• Extracted records
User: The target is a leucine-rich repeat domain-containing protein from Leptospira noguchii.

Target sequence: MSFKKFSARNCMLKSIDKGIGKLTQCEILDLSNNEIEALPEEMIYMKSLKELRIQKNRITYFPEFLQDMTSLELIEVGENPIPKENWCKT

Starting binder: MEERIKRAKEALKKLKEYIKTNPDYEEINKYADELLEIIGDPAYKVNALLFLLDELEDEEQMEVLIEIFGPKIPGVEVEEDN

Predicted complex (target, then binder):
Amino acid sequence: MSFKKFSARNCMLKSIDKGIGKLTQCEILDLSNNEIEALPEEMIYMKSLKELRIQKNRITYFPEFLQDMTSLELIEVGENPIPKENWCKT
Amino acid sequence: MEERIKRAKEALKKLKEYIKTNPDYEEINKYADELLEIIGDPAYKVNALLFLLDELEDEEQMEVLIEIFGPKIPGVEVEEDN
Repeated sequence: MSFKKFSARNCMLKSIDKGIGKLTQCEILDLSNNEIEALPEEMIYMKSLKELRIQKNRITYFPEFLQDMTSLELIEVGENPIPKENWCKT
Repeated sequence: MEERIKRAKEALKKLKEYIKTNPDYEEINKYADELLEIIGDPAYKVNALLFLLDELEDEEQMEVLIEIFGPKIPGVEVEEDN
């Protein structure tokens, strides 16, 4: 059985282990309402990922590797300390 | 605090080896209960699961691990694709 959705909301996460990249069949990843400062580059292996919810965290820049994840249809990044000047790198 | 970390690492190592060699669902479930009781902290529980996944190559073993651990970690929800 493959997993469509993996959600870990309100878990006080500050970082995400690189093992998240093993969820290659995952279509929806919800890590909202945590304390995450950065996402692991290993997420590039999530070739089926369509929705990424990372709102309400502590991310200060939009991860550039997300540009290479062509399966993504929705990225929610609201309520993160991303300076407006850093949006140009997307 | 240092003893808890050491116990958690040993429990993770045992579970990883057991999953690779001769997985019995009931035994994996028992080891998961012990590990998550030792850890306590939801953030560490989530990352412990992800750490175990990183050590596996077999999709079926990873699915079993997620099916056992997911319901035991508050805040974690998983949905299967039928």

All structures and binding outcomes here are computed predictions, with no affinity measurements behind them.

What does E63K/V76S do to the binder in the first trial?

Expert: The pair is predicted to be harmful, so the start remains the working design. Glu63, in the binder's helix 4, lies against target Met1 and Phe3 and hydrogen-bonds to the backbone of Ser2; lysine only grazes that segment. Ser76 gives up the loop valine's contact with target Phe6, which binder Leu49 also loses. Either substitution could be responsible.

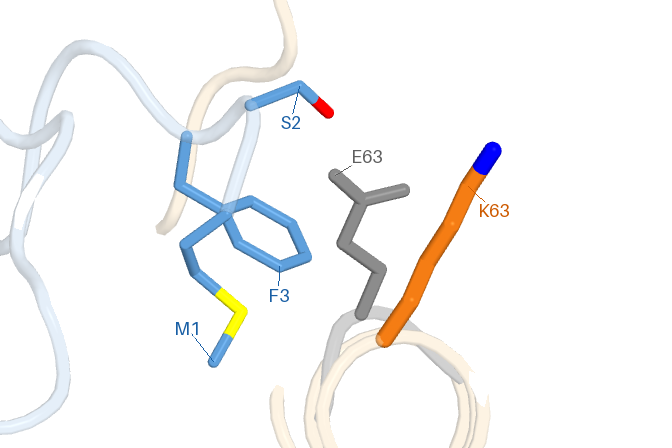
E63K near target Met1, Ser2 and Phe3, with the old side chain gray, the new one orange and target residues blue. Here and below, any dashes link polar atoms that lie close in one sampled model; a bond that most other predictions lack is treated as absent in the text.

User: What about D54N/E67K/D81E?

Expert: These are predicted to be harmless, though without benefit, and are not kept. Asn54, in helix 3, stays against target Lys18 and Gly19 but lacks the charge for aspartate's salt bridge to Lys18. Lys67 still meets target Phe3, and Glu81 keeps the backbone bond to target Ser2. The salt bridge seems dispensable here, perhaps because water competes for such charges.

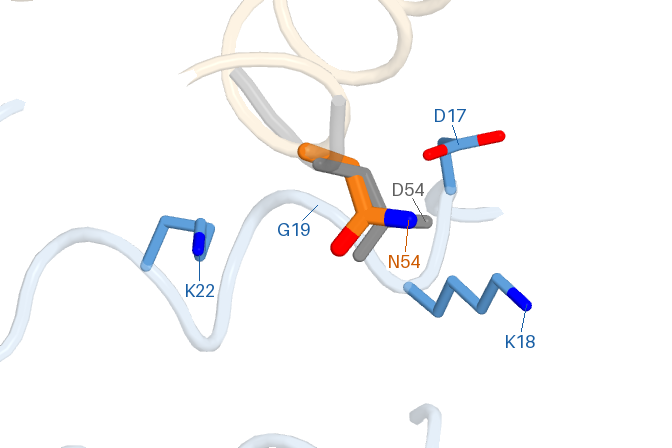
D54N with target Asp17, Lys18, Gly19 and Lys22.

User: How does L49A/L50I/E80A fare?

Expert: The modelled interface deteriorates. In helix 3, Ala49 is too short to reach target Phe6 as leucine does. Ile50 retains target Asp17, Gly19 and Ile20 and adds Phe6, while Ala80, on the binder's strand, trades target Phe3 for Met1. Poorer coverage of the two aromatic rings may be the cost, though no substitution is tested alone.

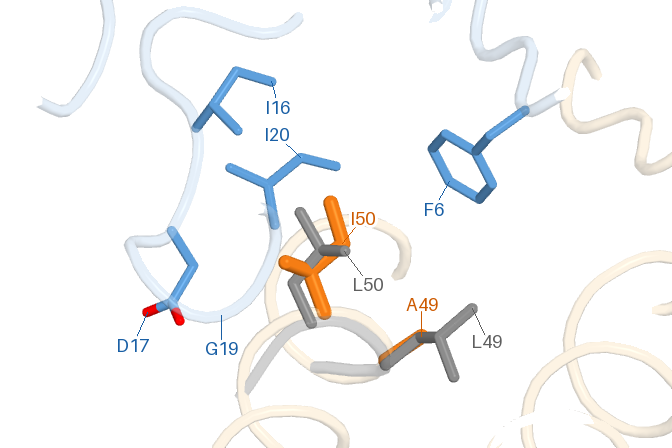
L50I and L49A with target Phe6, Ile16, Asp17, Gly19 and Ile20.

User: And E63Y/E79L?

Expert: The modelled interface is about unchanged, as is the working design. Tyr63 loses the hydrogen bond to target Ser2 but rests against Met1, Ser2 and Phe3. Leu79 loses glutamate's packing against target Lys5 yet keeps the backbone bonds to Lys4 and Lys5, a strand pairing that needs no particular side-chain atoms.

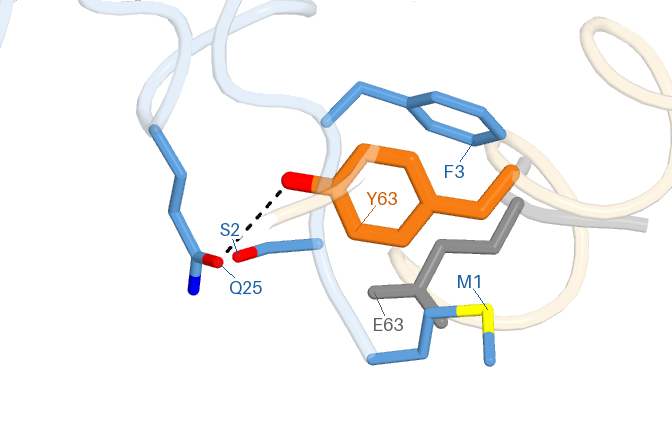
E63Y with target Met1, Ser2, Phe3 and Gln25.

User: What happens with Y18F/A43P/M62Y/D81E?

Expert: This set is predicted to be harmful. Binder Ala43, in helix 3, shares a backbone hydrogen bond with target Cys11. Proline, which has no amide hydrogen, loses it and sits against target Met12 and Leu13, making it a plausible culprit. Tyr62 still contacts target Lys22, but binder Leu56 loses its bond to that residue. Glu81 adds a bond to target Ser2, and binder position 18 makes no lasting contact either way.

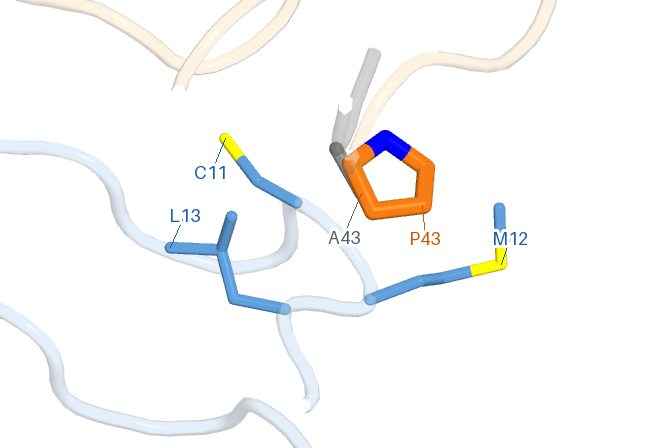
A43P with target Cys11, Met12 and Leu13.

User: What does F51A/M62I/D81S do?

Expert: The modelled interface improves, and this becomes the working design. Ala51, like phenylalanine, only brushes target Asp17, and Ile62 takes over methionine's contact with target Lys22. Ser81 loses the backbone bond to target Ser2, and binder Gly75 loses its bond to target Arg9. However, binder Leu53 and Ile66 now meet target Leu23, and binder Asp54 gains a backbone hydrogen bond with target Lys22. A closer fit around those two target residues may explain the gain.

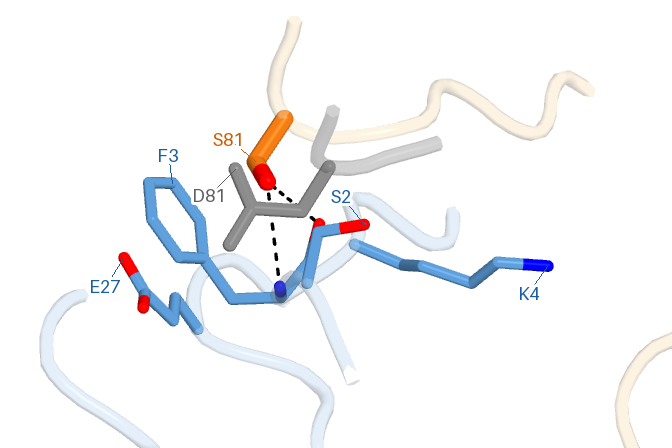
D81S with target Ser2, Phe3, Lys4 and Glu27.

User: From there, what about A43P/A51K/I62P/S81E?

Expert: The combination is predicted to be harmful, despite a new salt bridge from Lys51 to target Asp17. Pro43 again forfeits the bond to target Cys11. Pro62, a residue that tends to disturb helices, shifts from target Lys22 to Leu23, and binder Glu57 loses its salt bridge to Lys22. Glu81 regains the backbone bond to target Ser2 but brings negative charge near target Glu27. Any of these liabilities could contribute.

• Task instructions
Beginning with the line that contains "E63Y with target Met1, Ser2, Phe3 and Gln25." and ending with the line that contains "User: What does F51A/M62I/D81S do?", reproduce the listing exactly, pictures excluded.

• Response area
E63Y with target Met1, Ser2, Phe3 and Gln25.

User: What happens with Y18F/A43P/M62Y/D81E?

Expert: This set is predicted to be harmful. Binder Ala43, in helix 3, shares a backbone hydrogen bond with target Cys11. Proline, which has no amide hydrogen, loses it and sits against target Met12 and Leu13, making it a plausible culprit. Tyr62 still contacts target Lys22, but binder Leu56 loses its bond to that residue. Glu81 adds a bond to target Ser2, and binder position 18 makes no lasting contact either way.

A43P with target Cys11, Met12 and Leu13.

User: What does F51A/M62I/D81S do?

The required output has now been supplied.